Being cynical, I suspect the UEE know full-well what voters like me want to hear and to read.  So why their invisibility in the UK’s mass media?

The Financial Times

The Financial Times refers to a “hard-headed calculation”.  I’m not sure how one can calculate anything when some of the variables are themselves undefinable (and therefore incalculable).  Sounds like guesswork to me.

Nevertheless, the Financial Times has hit two greasy nails squarely on the head.  A European Union can only work by pooling sovereignty and comprising one’s own interest in the name of solidarity.  Nail one.  But the European Union has flaws.  Nail two.

And those flaws - which have been there, largely unreformed, since before 1971 - are rather the point, hence why the Financial Times has no credibility in my eyes.  The flaws in the European Union are many, but the most dangerous flaws of all are the twin expensive and unaffordable policy choices of welfare schemes and social models of employment (“jam-on-credit for me today, jam-on-credit for me tomorrow, the kids can pay the bills when they’ve grown up, oh dear they can’t get jobs because we’ve made employment impossibly expensive, never mind, let’s carry on regardless”).  Combining this with the disjointed and ideological policies of Schengen and the Eurozone, and we end up with a substantially unreformable mess.  This is the European Union that we’ve ended up with, because the demagogues who started this European Union thing couldn’t be bothered to do the groundwork right.

So, to me, the FT seems to be saying that, yes, we are in pain from repeatedly headbutting the wall of Fortress Europe (the outside wall apparently being ‘at the heart of Europe’), so the best solution is to keep on headbutting the wall because, one day, it might yield a different result.  Credibility?

The Economist

I have tried to find an article on the Economist’s website that makes the case for Europe as it is, but I can’t find one.

To be honest, I’m rendered nearly speechless.

Of all the publications… of all the publications…!!!!

Book review: the Case for the European Union

For me, the book review’s paragraph above pretty much says it all.

The case in favour of the European Union today, like that of the European Economic Community in 1970, is devoid of sufficient evidence to justify the ideology in favour of any such European Union, let alone a federalist one.

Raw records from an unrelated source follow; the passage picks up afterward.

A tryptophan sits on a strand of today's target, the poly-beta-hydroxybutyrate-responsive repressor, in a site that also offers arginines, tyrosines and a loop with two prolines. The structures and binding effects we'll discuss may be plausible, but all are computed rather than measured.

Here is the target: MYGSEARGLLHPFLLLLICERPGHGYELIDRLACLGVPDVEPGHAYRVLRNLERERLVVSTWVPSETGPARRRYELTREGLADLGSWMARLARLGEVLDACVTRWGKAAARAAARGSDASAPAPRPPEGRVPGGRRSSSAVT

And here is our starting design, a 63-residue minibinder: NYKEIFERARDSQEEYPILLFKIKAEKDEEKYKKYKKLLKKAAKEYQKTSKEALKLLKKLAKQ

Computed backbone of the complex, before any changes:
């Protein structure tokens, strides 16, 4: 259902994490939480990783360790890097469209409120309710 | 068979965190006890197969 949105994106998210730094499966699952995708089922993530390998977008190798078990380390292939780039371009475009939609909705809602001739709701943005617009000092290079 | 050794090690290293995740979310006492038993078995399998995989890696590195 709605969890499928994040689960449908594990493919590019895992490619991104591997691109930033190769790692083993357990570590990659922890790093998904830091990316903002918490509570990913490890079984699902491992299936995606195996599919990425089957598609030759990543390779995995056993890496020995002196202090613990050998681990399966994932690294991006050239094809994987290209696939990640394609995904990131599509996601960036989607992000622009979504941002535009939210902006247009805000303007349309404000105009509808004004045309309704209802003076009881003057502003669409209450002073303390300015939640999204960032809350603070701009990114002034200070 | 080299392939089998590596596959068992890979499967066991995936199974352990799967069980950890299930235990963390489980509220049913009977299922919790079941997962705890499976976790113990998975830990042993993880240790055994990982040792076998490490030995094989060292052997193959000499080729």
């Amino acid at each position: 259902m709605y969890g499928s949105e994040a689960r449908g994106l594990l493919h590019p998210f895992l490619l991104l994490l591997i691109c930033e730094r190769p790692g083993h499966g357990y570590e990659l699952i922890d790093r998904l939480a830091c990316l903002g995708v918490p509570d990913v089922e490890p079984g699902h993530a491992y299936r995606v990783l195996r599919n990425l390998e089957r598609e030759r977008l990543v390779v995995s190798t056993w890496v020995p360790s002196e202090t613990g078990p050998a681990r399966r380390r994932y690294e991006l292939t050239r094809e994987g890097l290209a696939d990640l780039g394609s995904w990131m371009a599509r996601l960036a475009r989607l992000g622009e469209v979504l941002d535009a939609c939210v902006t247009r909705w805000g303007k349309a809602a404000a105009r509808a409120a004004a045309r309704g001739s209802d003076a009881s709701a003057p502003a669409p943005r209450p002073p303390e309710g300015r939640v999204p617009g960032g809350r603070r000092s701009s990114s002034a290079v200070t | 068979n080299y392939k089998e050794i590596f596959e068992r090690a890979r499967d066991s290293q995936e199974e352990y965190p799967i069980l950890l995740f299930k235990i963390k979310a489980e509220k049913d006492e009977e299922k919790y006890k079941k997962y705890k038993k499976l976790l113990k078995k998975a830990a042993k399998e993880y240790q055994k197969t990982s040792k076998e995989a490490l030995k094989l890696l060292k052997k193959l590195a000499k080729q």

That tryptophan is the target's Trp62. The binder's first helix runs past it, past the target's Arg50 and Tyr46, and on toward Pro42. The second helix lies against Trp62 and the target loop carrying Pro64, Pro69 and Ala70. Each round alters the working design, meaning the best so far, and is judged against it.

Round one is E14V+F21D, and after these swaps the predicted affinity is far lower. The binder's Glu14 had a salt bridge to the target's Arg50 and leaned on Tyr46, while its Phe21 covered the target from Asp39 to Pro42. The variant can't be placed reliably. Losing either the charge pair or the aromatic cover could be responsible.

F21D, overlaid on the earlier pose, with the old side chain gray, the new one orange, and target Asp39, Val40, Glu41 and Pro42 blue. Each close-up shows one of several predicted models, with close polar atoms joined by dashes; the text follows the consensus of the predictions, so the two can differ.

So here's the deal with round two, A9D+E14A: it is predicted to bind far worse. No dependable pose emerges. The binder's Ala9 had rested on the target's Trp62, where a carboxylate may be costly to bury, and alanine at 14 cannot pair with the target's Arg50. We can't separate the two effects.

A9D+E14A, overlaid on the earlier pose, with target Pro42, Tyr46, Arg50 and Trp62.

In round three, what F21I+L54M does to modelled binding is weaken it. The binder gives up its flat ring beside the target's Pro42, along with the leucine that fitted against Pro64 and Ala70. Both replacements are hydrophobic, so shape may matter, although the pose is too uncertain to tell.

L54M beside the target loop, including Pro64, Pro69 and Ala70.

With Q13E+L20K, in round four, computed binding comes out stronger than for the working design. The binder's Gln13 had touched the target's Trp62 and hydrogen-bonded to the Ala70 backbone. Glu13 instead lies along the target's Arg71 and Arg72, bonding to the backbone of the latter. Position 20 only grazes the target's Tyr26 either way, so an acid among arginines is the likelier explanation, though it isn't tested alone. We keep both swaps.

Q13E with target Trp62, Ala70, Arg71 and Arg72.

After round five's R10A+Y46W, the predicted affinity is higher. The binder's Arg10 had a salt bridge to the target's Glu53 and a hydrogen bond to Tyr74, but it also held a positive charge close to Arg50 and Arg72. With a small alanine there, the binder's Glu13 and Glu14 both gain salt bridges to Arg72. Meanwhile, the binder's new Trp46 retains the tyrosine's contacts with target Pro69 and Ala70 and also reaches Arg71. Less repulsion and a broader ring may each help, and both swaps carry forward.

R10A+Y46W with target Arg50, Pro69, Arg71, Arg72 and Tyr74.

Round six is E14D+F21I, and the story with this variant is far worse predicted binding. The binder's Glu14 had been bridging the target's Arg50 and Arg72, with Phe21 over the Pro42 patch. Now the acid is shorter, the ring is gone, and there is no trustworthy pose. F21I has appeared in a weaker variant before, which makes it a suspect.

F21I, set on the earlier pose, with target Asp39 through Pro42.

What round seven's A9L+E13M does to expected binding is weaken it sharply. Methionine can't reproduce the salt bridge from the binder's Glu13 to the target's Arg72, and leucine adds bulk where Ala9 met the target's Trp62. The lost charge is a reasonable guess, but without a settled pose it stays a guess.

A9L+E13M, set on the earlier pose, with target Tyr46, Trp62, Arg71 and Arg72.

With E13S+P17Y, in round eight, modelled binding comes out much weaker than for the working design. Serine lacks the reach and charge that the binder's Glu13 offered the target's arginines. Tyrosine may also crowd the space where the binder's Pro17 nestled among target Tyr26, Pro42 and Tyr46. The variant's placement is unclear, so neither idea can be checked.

It seems to be a common theme for the EurIn crowd: where is the evidence to support your ideology?  Join the dots for us.  Make sense.  Make it relevant to us taxpayers.

An alternative perspective: The Rethink Institute of Washington re Turkey

I loved this paper, because it is so completely and utterly different from anything else written about Europe!

Whilst I am sympathetic to its message, and fully endorse its strong belief in the strictly secular state (in spite of bombing campaigns by fundamentalist terrorists to blackmail us into believing otherwise), I have too many doubts about how the author understands the European Union.  The author describes a European Union which I don’t really recognise: to appear to accept religious differences is one thing, but European Union policy choices show otherwise (especially EU inactivity relating to Bosnia in the 1990s).

And how ready Turkey might warm to the prospect of having the social model of employment, welfarism and the Eurozone shoved down its throat as a condition of membership is something I’d be particularly keen to see… but at a long, long distance.